INSTRUCTIONS TO FOLLOW: Output every record verbatim, and omit each picture.

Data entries
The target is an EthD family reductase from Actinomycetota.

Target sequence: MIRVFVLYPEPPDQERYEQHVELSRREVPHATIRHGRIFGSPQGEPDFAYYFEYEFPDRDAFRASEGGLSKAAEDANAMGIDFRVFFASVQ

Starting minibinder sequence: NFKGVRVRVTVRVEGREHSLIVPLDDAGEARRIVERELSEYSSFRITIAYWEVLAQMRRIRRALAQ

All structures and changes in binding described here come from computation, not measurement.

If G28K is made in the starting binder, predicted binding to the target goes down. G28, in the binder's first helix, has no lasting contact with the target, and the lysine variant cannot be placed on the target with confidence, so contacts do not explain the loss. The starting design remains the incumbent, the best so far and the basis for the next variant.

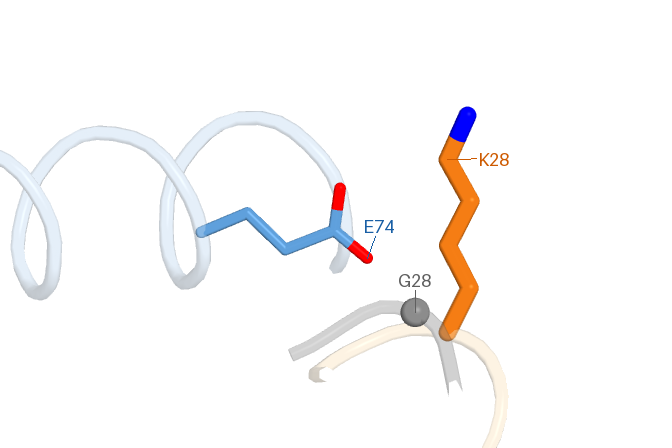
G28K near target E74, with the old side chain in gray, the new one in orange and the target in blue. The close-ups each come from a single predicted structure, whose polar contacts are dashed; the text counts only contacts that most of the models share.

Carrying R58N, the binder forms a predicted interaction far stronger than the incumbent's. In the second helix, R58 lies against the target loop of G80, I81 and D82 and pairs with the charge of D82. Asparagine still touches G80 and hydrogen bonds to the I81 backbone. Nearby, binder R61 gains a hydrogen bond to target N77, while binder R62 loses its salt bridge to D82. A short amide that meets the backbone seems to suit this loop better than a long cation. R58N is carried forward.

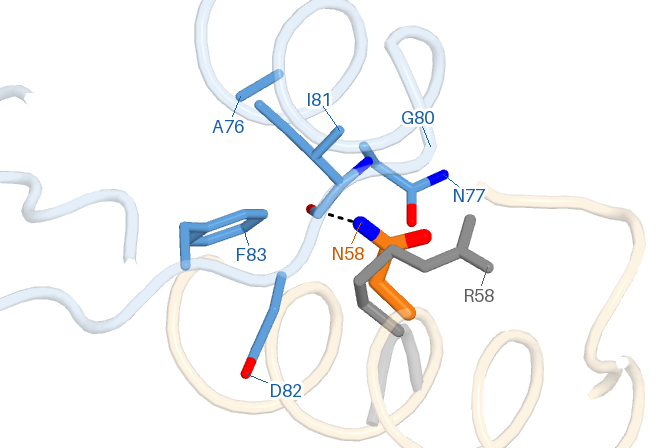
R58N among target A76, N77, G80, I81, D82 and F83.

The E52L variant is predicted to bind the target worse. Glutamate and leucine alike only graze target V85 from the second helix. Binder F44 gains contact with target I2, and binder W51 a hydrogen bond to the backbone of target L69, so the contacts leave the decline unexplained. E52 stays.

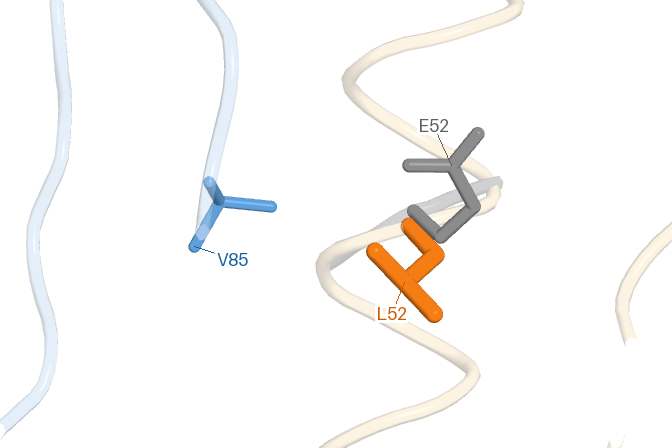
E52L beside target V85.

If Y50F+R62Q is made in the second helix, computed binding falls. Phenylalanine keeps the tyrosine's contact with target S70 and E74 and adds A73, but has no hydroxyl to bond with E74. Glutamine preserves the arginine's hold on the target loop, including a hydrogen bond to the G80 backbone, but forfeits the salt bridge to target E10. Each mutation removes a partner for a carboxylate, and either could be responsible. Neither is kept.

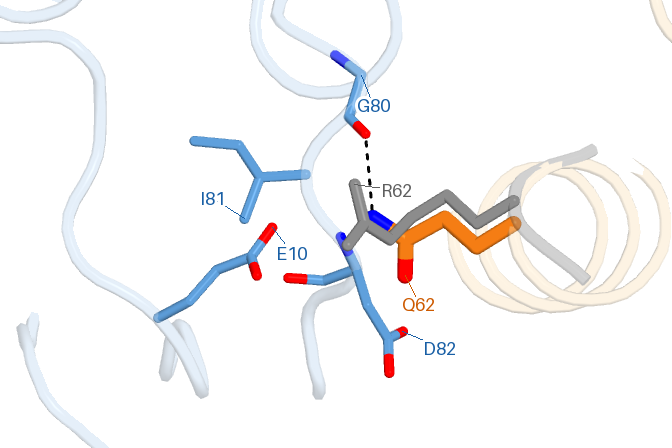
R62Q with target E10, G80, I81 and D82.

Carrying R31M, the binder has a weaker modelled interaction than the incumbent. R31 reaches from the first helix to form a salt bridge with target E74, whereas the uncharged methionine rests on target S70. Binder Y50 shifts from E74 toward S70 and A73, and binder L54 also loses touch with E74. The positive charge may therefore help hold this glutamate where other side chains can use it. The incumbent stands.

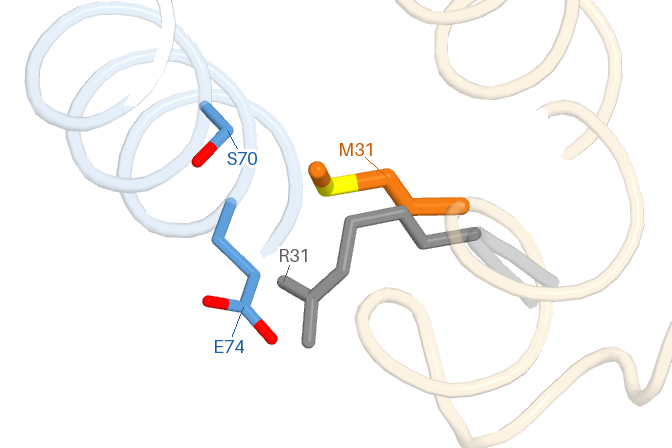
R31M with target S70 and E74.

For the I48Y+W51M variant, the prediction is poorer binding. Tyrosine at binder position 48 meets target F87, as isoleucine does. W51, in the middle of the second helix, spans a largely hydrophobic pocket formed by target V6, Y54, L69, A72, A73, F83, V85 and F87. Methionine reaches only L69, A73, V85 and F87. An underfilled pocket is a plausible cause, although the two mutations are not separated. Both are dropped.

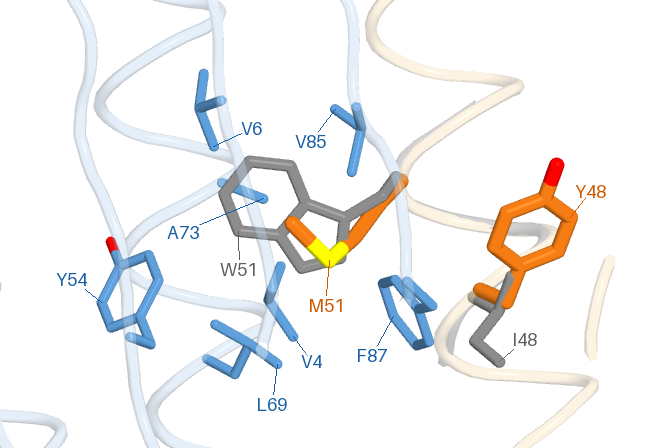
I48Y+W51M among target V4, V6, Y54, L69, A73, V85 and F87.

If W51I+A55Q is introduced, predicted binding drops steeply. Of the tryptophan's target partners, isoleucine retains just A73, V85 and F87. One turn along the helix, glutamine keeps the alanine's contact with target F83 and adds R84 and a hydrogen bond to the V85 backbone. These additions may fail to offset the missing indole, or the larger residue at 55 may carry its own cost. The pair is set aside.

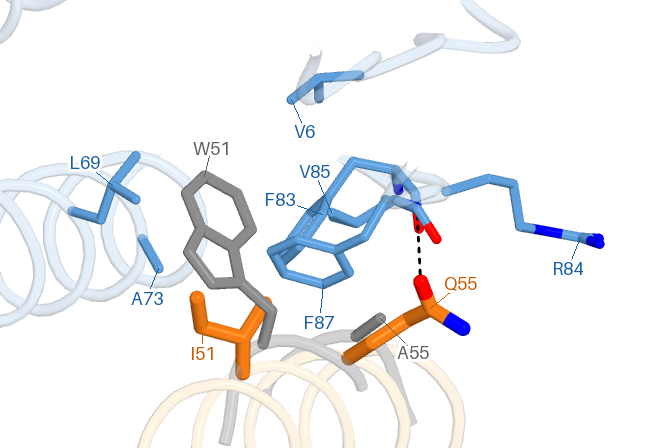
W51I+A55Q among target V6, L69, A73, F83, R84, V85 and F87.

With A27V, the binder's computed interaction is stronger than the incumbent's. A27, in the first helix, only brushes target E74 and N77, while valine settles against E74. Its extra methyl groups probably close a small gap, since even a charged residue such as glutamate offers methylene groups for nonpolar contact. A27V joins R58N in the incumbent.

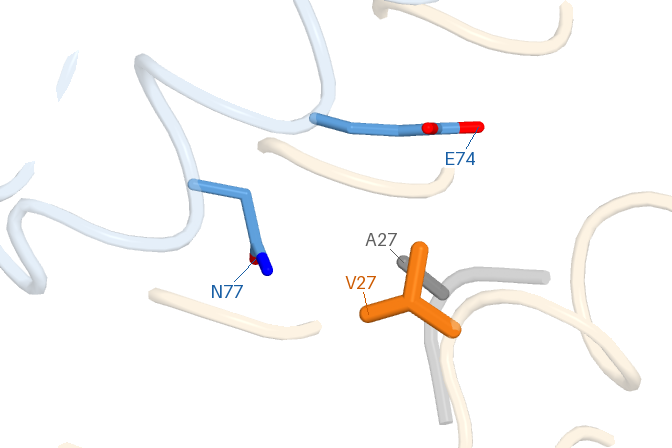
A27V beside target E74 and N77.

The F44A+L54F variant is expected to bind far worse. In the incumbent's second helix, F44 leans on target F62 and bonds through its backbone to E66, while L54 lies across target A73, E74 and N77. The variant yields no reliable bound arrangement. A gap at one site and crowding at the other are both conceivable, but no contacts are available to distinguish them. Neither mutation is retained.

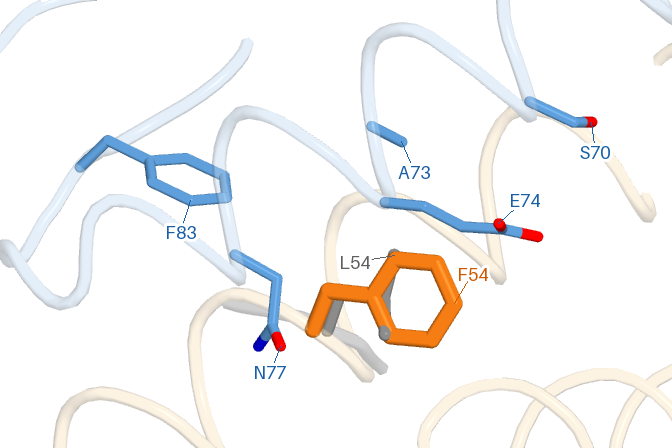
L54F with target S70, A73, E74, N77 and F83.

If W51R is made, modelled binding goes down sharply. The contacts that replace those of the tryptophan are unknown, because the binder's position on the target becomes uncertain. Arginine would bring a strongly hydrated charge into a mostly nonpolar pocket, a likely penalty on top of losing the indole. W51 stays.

TASK RESPONSE:
The target is an EthD family reductase from Actinomycetota.

Target sequence: MIRVFVLYPEPPDQERYEQHVELSRREVPHATIRHGRIFGSPQGEPDFAYYFEYEFPDRDAFRASEGGLSKAAEDANAMGIDFRVFFASVQ

Starting minibinder sequence: NFKGVRVRVTVRVEGREHSLIVPLDDAGEARRIVERELSEYSSFRITIAYWEVLAQMRRIRRALAQ

All structures and changes in binding described here come from computation, not measurement.

If G28K is made in the starting binder, predicted binding to the target goes down. G28, in the binder's first helix, has no lasting contact with the target, and the lysine variant cannot be placed on the target with confidence, so contacts do not explain the loss. The starting design remains the incumbent, the best so far and the basis for the next variant.

G28K near target E74, with the old side chain in gray, the new one in orange and the target in blue. The close-ups each come from a single predicted structure, whose polar contacts are dashed; the text counts only contacts that most of the models share.

Carrying R58N, the binder forms a predicted interaction far stronger than the incumbent's. In the second helix, R58 lies against the target loop of G80, I81 and D82 and pairs with the charge of D82. Asparagine still touches G80 and hydrogen bonds to the I81 backbone. Nearby, binder R61 gains a hydrogen bond to target N77, while binder R62 loses its salt bridge to D82. A short amide that meets the backbone seems to suit this loop better than a long cation. R58N is carried forward.

R58N among target A76, N77, G80, I81, D82 and F83.

The E52L variant is predicted to bind the target worse. Glutamate and leucine alike only graze target V85 from the second helix. Binder F44 gains contact with target I2, and binder W51 a hydrogen bond to the backbone of target L69, so the contacts leave the decline unexplained. E52 stays.

E52L beside target V85.

If Y50F+R62Q is made in the second helix, computed binding falls. Phenylalanine keeps the tyrosine's contact with target S70 and E74 and adds A73, but has no hydroxyl to bond with E74. Glutamine preserves the arginine's hold on the target loop, including a hydrogen bond to the G80 backbone, but forfeits the salt bridge to target E10. Each mutation removes a partner for a carboxylate, and either could be responsible. Neither is kept.

R62Q with target E10, G80, I81 and D82.

Carrying R31M, the binder has a weaker modelled interaction than the incumbent. R31 reaches from the first helix to form a salt bridge with target E74, whereas the uncharged methionine rests on target S70. Binder Y50 shifts from E74 toward S70 and A73, and binder L54 also loses touch with E74. The positive charge may therefore help hold this glutamate where other side chains can use it. The incumbent stands.

R31M with target S70 and E74.

For the I48Y+W51M variant, the prediction is poorer binding. Tyrosine at binder position 48 meets target F87, as isoleucine does. W51, in the middle of the second helix, spans a largely hydrophobic pocket formed by target V6, Y54, L69, A72, A73, F83, V85 and F87. Methionine reaches only L69, A73, V85 and F87. An underfilled pocket is a plausible cause, although the two mutations are not separated. Both are dropped.

I48Y+W51M among target V4, V6, Y54, L69, A73, V85 and F87.

If W51I+A55Q is introduced, predicted binding drops steeply. Of the tryptophan's target partners, isoleucine retains just A73, V85 and F87. One turn along the helix, glutamine keeps the alanine's contact with target F83 and adds R84 and a hydrogen bond to the V85 backbone. These additions may fail to offset the missing indole, or the larger residue at 55 may carry its own cost. The pair is set aside.

W51I+A55Q among target V6, L69, A73, F83, R84, V85 and F87.

With A27V, the binder's computed interaction is stronger than the incumbent's. A27, in the first helix, only brushes target E74 and N77, while valine settles against E74. Its extra methyl groups probably close a small gap, since even a charged residue such as glutamate offers methylene groups for nonpolar contact. A27V joins R58N in the incumbent.

A27V beside target E74 and N77.

The F44A+L54F variant is expected to bind far worse. In the incumbent's second helix, F44 leans on target F62 and bonds through its backbone to E66, while L54 lies across target A73, E74 and N77. The variant yields no reliable bound arrangement. A gap at one site and crowding at the other are both conceivable, but no contacts are available to distinguish them. Neither mutation is retained.

L54F with target S70, A73, E74, N77 and F83.

If W51R is made, modelled binding goes down sharply. The contacts that replace those of the tryptophan are unknown, because the binder's position on the target becomes uncertain. Arginine would bring a strongly hydrated charge into a mostly nonpolar pocket, a likely penalty on top of losing the indole. W51 stays.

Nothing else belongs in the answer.